_PROBLEM DETAILS_. Repeat the first line of the listing and each line after it, exactly, through the line containing "Predicted complex (target, then".

════════════════

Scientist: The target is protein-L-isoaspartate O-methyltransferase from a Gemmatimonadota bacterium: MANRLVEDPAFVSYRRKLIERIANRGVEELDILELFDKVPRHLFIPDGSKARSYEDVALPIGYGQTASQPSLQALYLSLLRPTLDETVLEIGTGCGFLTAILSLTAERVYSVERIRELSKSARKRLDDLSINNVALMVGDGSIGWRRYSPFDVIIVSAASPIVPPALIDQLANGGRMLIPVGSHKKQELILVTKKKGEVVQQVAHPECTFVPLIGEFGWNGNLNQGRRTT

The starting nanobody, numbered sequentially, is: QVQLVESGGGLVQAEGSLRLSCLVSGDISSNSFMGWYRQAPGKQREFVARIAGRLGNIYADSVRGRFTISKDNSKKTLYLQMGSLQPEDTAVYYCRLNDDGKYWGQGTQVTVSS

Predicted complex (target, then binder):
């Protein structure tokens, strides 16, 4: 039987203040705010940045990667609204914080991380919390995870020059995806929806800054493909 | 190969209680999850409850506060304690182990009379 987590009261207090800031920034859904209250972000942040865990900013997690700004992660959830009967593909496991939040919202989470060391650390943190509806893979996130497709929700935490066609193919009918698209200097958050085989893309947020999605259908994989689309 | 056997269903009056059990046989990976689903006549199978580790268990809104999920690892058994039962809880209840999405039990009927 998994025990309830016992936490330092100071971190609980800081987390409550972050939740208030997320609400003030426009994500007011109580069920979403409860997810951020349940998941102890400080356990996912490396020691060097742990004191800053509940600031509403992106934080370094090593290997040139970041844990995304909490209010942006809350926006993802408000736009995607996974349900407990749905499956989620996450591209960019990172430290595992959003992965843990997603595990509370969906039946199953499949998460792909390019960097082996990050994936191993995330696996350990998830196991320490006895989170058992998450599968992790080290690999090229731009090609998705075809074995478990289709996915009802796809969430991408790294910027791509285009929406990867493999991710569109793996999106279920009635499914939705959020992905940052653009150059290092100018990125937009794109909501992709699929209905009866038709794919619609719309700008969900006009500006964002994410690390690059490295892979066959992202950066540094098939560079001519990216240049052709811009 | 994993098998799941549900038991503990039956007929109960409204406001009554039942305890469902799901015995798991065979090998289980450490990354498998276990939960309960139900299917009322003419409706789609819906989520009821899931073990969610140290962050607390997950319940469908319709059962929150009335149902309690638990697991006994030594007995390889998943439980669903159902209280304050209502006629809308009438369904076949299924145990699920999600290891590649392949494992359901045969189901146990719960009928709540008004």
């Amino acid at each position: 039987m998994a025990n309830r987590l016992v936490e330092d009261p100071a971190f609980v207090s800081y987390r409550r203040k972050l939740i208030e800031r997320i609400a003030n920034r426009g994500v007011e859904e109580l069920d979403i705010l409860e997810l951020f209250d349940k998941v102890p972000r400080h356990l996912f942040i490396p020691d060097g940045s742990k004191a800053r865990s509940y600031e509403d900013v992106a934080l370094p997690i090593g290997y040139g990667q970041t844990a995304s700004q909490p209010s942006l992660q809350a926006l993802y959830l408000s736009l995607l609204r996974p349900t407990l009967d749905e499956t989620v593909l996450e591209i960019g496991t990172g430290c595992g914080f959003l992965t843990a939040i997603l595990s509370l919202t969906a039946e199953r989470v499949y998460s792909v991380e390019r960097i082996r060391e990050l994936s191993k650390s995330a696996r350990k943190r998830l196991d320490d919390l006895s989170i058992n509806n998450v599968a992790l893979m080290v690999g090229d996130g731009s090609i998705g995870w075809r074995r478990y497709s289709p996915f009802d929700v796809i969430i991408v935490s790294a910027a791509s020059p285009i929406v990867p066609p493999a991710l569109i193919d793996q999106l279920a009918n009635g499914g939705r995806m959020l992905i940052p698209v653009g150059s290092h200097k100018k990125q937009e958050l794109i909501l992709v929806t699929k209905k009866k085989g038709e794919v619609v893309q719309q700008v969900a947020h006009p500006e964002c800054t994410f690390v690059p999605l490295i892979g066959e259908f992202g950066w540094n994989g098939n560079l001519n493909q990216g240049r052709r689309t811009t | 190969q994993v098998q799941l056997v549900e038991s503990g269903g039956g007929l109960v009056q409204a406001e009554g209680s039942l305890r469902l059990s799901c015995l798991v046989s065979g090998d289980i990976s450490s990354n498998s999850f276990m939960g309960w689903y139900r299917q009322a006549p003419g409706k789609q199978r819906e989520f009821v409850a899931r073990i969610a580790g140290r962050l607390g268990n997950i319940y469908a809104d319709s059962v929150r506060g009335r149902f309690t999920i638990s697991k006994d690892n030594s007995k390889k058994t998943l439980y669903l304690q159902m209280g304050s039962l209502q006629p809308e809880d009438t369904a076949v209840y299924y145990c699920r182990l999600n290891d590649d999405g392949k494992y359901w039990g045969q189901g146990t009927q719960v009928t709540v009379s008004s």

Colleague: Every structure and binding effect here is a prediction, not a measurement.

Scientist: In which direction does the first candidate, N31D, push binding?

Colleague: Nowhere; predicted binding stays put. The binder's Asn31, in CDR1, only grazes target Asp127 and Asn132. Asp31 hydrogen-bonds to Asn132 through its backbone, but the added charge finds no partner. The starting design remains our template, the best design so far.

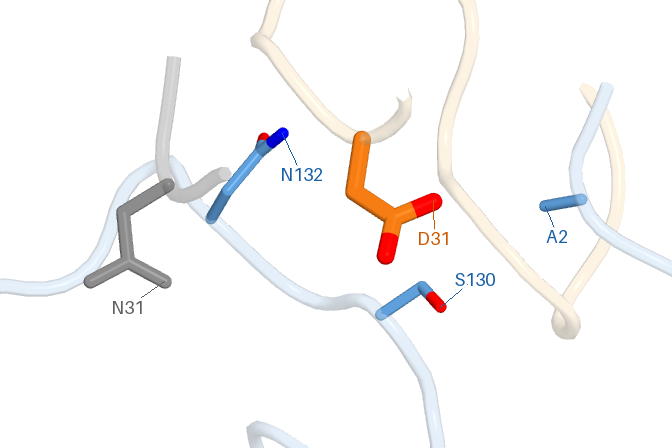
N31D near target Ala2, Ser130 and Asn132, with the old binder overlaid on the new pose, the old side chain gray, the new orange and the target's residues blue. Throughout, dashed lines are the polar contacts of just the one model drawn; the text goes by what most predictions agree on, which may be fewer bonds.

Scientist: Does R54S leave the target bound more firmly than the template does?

════════════════

_SOLUTION TO THIS PROBLEM_.
Scientist: The target is protein-L-isoaspartate O-methyltransferase from a Gemmatimonadota bacterium: MANRLVEDPAFVSYRRKLIERIANRGVEELDILELFDKVPRHLFIPDGSKARSYEDVALPIGYGQTASQPSLQALYLSLLRPTLDETVLEIGTGCGFLTAILSLTAERVYSVERIRELSKSARKRLDDLSINNVALMVGDGSIGWRRYSPFDVIIVSAASPIVPPALIDQLANGGRMLIPVGSHKKQELILVTKKKGEVVQQVAHPECTFVPLIGEFGWNGNLNQGRRTT

The starting nanobody, numbered sequentially, is: QVQLVESGGGLVQAEGSLRLSCLVSGDISSNSFMGWYRQAPGKQREFVARIAGRLGNIYADSVRGRFTISKDNSKKTLYLQMGSLQPEDTAVYYCRLNDDGKYWGQGTQVTVSS

Predicted complex (target, then binder):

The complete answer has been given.